## Task to complete
Go to the line containing "Client: What is" in the records below. Repeat it and the lines after it exactly, all the way to the end.

## Exercise data

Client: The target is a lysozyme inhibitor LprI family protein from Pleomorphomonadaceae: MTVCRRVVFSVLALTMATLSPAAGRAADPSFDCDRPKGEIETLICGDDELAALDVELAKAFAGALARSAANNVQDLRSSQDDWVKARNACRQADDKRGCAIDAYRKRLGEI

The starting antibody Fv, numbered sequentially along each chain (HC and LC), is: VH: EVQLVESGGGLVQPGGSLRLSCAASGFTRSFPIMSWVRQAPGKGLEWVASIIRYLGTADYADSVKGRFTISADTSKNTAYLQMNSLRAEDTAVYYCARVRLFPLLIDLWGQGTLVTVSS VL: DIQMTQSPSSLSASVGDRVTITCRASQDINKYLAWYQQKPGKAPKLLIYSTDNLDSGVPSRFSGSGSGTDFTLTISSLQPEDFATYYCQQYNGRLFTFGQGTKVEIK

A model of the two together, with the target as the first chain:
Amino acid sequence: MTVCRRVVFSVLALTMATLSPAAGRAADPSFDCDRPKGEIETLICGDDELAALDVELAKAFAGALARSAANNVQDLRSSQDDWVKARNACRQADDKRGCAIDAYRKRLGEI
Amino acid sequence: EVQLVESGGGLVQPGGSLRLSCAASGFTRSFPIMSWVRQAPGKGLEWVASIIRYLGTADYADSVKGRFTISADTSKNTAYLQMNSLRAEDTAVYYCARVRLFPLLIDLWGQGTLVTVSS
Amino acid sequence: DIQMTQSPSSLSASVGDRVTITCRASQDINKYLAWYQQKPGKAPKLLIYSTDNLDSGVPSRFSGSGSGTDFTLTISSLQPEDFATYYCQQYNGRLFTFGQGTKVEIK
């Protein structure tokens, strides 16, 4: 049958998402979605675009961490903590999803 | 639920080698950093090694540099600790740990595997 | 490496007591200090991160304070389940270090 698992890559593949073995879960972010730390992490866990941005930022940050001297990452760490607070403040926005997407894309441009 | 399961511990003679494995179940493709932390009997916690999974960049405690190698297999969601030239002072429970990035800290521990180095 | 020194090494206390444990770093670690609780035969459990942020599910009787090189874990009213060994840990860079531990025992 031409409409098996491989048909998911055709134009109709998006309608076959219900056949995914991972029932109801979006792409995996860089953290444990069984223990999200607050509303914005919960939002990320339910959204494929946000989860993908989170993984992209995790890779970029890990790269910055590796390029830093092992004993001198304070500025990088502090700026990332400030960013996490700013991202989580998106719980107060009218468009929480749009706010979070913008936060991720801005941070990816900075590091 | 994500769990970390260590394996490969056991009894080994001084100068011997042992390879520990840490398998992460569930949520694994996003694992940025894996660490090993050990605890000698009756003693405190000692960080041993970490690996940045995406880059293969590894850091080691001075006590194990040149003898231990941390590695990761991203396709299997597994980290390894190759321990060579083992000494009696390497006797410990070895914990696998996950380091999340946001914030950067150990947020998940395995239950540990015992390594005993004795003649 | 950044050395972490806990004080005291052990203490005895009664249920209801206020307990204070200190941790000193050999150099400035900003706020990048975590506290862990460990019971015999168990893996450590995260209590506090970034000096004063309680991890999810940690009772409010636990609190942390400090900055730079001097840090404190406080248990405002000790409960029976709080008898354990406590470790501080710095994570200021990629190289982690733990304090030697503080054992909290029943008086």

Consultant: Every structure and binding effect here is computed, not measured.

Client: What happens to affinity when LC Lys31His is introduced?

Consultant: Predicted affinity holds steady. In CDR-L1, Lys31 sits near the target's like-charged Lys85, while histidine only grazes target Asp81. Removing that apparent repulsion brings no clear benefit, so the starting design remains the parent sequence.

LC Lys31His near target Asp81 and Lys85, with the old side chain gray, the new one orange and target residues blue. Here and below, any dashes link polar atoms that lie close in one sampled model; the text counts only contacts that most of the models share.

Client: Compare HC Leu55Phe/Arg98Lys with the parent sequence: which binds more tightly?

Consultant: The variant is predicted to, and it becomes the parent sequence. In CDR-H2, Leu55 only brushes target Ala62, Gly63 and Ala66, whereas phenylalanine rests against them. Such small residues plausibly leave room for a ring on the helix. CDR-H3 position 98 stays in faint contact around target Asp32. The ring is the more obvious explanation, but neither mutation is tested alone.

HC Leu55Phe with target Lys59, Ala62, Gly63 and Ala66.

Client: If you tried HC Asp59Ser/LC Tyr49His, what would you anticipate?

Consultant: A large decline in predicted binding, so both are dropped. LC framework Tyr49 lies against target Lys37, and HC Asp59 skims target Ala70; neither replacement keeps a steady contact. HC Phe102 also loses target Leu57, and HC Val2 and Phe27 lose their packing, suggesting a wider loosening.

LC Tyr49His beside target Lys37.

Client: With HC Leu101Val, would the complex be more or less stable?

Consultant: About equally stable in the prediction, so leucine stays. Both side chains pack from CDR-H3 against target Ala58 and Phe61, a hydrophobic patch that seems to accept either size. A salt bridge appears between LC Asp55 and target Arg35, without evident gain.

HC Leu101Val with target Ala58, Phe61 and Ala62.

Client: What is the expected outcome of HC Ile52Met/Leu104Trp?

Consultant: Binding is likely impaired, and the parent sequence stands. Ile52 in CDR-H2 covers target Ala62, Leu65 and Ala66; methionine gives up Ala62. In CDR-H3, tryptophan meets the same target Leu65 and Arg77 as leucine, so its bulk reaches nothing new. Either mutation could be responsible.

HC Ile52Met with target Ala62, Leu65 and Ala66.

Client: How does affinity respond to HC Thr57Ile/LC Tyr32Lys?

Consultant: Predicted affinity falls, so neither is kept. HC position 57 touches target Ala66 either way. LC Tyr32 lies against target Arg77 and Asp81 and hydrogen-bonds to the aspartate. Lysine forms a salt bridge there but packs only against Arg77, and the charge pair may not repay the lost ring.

## Your response
Client: What is the expected outcome of HC Ile52Met/Leu104Trp?

Consultant: Binding is likely impaired, and the parent sequence stands. Ile52 in CDR-H2 covers target Ala62, Leu65 and Ala66; methionine gives up Ala62. In CDR-H3, tryptophan meets the same target Leu65 and Arg77 as leucine, so its bulk reaches nothing new. Either mutation could be responsible.

HC Ile52Met with target Ala62, Leu65 and Ala66.

Client: How does affinity respond to HC Thr57Ile/LC Tyr32Lys?

Consultant: Predicted affinity falls, so neither is kept. HC position 57 touches target Ala66 either way. LC Tyr32 lies against target Arg77 and Asp81 and hydrogen-bonds to the aspartate. Lysine forms a salt bridge there but packs only against Arg77, and the charge pair may not repay the lost ring.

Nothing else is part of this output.